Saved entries
┄┄┄┄┄┄

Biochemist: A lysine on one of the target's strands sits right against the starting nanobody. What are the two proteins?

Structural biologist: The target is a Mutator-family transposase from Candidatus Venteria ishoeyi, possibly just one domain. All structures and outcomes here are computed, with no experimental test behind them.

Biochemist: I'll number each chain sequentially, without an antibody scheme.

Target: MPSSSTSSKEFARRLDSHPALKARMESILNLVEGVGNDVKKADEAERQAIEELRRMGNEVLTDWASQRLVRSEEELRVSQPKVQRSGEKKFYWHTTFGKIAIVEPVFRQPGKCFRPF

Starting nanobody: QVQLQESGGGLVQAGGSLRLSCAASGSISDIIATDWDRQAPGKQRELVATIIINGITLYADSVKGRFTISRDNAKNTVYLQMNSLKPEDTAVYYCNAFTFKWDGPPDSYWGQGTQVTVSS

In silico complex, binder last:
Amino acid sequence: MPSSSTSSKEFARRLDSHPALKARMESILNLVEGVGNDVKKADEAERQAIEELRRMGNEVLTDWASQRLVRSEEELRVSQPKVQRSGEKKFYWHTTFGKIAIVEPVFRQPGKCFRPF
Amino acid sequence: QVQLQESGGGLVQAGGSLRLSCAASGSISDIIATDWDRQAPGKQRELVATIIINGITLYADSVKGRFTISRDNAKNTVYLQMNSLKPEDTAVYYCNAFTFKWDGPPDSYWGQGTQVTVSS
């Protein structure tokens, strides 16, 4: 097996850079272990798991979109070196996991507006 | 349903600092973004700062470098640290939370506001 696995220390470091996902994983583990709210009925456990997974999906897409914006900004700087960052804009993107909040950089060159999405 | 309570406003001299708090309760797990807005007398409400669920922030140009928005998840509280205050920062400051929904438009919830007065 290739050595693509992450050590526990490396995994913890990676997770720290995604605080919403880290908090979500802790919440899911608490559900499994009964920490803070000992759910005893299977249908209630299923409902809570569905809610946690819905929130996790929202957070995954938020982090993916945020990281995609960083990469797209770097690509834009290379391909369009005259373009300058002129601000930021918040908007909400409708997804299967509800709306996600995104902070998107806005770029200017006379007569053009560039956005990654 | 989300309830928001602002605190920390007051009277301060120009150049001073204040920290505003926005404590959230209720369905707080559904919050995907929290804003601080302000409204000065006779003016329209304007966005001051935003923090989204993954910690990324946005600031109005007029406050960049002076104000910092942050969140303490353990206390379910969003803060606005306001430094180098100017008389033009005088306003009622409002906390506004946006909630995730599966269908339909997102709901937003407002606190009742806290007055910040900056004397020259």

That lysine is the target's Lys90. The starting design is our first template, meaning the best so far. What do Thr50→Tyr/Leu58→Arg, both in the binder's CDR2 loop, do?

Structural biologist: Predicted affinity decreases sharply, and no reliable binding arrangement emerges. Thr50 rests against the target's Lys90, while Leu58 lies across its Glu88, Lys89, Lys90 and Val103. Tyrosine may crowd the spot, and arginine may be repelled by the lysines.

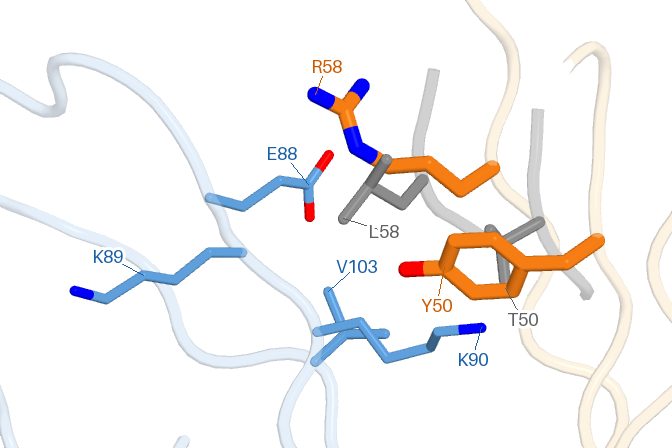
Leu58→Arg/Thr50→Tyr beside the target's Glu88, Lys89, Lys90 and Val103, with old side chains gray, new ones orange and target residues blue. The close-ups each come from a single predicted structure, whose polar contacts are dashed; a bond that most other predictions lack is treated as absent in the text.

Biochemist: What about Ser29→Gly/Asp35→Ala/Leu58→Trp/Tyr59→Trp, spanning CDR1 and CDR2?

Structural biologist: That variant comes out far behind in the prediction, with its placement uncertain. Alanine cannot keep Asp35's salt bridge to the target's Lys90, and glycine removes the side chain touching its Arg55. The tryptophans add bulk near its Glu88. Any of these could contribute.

┄┄┄┄┄┄

- **Exercise brief**: Determine the number of lines in the entries that contain the word "acid". Give that number and nothing more.

- **Reply**: 2